DATA EXTRACTS:
....................

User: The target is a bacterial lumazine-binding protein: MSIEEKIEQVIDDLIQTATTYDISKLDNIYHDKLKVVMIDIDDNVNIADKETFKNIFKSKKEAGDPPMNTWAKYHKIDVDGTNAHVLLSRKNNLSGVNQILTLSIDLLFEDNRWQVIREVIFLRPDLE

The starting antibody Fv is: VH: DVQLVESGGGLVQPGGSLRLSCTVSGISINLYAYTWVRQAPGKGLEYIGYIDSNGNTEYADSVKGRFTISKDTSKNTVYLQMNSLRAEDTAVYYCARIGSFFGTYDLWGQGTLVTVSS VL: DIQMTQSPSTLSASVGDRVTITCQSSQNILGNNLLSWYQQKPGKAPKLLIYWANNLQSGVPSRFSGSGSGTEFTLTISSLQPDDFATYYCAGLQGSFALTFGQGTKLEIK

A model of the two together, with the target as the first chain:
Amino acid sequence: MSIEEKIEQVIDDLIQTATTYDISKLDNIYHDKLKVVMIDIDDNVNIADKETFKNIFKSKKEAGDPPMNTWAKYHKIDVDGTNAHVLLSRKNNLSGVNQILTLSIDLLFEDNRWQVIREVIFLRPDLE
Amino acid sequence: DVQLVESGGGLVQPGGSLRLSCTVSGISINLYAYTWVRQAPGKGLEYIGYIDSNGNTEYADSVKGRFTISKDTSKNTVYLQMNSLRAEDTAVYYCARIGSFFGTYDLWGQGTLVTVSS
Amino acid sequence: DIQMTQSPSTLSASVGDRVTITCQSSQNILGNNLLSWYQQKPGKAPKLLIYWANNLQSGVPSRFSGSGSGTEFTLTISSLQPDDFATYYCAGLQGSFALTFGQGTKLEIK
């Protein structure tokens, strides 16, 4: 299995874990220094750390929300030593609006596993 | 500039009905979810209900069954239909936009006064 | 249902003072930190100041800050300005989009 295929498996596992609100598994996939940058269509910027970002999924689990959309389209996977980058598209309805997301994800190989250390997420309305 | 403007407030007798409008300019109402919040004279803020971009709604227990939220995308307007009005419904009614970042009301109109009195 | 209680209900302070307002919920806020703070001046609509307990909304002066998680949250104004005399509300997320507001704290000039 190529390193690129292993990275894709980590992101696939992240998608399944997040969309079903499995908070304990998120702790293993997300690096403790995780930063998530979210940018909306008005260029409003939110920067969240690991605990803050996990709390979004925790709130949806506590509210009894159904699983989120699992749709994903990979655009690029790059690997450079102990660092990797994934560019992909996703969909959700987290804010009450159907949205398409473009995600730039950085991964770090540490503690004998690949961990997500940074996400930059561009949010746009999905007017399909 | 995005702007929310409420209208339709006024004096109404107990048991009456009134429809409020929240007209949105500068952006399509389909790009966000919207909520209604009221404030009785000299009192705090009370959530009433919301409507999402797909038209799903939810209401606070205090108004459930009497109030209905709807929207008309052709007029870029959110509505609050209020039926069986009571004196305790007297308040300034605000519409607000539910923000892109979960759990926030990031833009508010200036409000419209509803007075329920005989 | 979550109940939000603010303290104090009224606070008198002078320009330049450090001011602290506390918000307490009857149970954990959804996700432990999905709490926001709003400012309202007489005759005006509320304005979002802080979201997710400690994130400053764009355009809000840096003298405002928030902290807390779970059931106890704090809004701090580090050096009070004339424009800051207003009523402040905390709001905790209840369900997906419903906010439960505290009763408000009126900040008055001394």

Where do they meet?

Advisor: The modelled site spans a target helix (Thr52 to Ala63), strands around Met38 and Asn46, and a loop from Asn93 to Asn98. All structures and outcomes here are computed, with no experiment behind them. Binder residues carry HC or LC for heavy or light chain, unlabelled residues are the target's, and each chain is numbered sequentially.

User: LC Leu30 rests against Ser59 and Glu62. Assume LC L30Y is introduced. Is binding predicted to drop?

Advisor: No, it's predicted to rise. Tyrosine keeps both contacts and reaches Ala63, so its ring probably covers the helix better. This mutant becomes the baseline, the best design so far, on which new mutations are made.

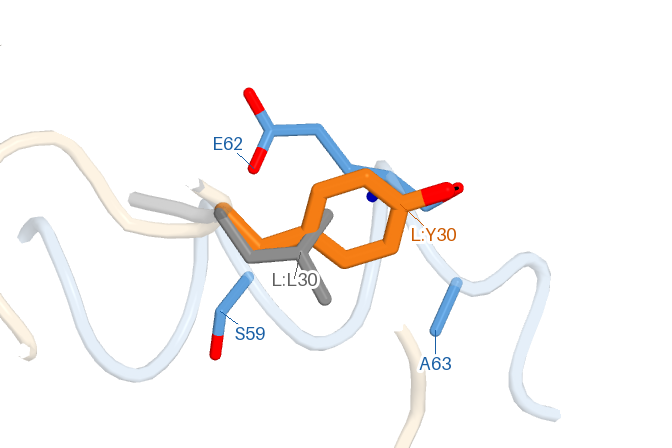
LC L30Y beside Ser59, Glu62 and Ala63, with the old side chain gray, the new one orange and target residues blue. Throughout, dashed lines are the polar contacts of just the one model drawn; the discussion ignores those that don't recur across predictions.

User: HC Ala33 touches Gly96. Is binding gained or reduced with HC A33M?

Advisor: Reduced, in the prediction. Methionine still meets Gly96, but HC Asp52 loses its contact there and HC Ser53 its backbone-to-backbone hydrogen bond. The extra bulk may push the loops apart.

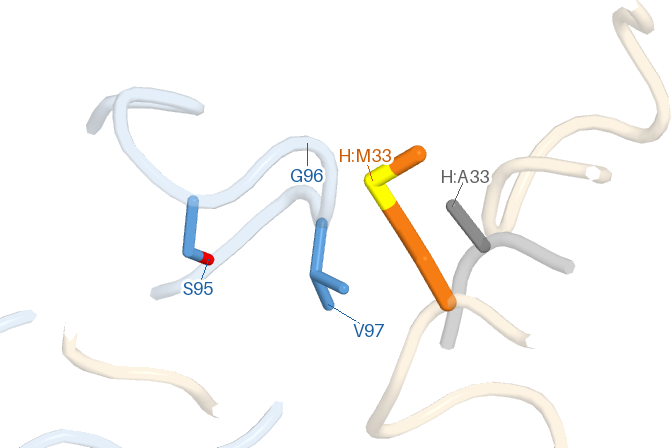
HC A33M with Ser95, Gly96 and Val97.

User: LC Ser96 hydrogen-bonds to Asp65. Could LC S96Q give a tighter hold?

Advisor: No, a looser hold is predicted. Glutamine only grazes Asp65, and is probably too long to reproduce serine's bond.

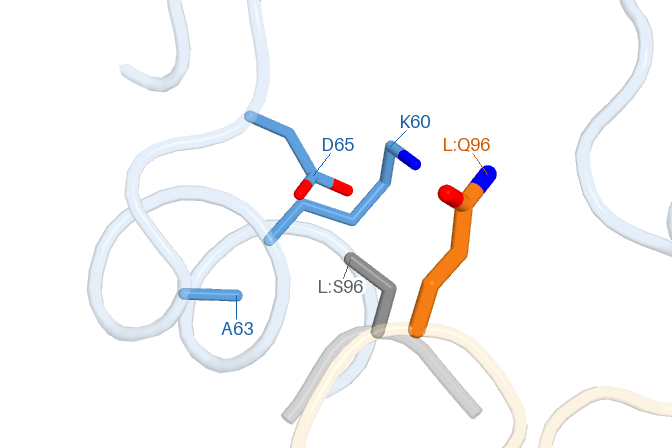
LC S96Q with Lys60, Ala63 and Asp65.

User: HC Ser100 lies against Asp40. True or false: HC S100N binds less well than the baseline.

....................

PROBLEM DETAILS: Quote verbatim the final run of lines in the material above, from the line that contains "Advisor: No, a" through the very last line, excluding any pictures.

OUTPUT BELOW:
Advisor: No, a looser hold is predicted. Glutamine only grazes Asp65, and is probably too long to reproduce serine's bond.

LC S96Q with Lys60, Ala63 and Asp65.

User: HC Ser100 lies against Asp40. True or false: HC S100N binds less well than the baseline.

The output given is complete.